Data items:
* * *

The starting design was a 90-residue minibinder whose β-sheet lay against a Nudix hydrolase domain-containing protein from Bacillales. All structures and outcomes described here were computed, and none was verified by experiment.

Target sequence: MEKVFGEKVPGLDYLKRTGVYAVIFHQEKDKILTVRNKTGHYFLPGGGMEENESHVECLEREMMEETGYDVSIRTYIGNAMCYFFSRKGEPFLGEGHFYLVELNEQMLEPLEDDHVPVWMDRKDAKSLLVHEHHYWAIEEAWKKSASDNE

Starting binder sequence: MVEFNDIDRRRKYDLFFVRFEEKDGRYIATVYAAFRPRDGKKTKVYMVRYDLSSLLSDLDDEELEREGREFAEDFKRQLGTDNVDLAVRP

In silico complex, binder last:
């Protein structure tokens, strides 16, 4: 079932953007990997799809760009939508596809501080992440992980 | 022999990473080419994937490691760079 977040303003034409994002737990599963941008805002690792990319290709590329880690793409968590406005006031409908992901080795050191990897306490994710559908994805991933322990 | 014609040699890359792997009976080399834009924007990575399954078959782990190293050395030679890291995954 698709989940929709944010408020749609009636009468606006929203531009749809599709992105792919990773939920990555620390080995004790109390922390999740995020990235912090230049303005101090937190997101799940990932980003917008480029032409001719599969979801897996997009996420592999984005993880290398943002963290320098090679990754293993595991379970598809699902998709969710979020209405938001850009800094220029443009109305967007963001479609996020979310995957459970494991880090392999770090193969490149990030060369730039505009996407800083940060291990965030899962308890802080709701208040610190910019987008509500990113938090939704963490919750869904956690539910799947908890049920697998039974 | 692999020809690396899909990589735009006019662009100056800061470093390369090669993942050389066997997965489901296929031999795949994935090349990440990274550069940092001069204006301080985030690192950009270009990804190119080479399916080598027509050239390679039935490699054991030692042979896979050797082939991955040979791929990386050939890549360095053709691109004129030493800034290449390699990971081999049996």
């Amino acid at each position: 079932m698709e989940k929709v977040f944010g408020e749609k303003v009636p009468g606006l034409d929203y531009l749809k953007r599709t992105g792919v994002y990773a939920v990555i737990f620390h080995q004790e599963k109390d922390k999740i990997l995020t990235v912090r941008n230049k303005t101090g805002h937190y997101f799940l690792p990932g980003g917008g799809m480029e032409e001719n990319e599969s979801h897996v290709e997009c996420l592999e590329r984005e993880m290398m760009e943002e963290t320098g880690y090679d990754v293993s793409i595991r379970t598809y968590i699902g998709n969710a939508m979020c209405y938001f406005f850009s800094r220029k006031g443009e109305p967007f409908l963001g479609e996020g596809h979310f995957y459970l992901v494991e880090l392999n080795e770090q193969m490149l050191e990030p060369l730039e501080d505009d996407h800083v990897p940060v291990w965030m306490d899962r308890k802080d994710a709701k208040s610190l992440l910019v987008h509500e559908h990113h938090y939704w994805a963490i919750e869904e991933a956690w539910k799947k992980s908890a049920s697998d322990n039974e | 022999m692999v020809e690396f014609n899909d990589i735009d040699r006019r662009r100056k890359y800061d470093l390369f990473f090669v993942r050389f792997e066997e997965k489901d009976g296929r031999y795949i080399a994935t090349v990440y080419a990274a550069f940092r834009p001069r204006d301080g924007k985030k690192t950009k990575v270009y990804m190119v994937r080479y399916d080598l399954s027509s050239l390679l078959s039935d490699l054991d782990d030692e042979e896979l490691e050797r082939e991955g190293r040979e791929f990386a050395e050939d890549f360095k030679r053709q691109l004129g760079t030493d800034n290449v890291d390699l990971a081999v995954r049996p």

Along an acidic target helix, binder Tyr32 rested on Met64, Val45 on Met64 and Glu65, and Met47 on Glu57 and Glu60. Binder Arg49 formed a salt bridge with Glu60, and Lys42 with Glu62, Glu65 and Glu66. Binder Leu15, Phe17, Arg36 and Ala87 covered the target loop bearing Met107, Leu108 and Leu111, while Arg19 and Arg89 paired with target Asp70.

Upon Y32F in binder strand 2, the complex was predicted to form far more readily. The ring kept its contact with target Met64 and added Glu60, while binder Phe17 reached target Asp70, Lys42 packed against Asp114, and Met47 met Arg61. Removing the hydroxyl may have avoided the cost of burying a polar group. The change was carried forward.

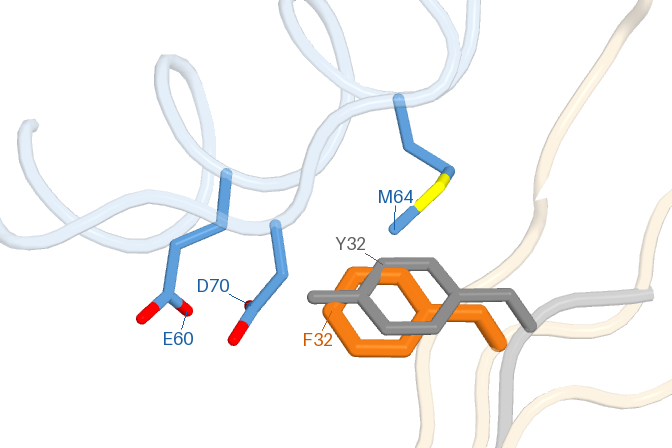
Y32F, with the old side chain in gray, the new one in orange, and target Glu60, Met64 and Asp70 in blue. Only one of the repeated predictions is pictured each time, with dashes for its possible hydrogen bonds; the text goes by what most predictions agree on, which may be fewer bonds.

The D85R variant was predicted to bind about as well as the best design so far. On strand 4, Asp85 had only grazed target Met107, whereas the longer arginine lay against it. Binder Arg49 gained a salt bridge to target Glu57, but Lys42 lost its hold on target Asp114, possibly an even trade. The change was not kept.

* * *

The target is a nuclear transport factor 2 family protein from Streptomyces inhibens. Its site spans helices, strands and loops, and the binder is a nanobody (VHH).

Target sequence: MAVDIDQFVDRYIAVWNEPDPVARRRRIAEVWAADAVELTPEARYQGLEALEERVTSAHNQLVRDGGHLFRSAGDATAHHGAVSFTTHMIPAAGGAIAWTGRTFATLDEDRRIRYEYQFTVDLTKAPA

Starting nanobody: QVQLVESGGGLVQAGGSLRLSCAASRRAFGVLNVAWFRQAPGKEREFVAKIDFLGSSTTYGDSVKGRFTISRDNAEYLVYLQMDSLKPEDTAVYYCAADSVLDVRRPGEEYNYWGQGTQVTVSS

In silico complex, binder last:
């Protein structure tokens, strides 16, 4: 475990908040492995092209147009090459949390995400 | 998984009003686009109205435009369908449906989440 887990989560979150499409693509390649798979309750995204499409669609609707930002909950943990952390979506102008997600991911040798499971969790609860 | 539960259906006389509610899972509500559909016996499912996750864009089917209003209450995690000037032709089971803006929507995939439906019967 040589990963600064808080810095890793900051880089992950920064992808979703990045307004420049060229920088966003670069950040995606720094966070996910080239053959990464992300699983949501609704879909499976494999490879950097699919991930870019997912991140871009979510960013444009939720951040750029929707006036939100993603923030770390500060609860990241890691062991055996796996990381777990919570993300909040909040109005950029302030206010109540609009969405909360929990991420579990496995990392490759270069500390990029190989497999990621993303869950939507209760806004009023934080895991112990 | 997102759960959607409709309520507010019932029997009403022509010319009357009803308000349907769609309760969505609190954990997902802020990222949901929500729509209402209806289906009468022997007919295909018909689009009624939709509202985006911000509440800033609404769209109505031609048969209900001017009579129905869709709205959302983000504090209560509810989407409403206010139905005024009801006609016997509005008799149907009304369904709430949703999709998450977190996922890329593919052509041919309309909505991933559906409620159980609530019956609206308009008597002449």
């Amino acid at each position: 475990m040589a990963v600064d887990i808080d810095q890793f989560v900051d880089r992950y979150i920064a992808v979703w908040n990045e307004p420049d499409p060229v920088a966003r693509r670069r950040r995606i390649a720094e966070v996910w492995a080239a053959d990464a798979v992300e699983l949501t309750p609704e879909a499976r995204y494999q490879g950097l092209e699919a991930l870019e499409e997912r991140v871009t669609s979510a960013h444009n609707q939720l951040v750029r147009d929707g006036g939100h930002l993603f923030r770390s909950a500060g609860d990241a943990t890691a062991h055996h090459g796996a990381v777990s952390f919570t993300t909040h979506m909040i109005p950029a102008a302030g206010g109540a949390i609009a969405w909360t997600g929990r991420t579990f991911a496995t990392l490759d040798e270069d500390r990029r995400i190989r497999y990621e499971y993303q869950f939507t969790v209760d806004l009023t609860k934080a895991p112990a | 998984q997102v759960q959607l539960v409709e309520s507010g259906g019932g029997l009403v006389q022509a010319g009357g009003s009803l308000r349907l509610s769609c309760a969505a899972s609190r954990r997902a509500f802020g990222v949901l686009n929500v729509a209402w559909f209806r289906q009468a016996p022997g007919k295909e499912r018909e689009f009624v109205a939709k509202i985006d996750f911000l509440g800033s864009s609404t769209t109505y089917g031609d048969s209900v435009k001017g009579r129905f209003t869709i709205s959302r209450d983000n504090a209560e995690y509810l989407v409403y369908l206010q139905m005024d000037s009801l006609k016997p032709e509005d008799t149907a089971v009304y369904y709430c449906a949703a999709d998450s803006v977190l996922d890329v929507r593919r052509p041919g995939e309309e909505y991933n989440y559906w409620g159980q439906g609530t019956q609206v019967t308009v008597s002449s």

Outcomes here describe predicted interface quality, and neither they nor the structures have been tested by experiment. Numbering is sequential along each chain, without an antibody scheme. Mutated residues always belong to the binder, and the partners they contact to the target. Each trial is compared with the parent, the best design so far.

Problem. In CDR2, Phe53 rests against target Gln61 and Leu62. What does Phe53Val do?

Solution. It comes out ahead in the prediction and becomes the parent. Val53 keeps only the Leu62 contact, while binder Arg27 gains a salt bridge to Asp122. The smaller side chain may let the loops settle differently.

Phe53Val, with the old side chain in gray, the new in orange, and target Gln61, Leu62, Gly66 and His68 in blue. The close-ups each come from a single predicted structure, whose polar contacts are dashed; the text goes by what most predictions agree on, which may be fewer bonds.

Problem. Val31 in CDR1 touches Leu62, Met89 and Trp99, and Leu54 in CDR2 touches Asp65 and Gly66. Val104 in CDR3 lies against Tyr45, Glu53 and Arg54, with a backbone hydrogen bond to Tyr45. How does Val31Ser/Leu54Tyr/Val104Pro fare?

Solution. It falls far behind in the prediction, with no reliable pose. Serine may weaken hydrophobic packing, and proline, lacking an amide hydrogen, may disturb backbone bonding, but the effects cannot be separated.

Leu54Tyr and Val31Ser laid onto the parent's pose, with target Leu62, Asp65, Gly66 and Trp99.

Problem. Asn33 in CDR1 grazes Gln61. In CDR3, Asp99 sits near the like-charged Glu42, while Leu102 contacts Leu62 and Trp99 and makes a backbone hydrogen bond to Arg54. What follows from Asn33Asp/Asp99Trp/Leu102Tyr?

* * *

What you are asked to do: The lines in the records above that include the word "which" must be copied out.

Answer:
Y32F, with the old side chain in gray, the new one in orange, and target Glu60, Met64 and Asp70 in blue. Only one of the repeated predictions is pictured each time, with dashes for its possible hydrogen bonds; the text goes by what most predictions agree on, which may be fewer bonds.
Phe53Val, with the old side chain in gray, the new in orange, and target Gln61, Leu62, Gly66 and His68 in blue. The close-ups each come from a single predicted structure, whose polar contacts are dashed; the text goes by what most predictions agree on, which may be fewer bonds.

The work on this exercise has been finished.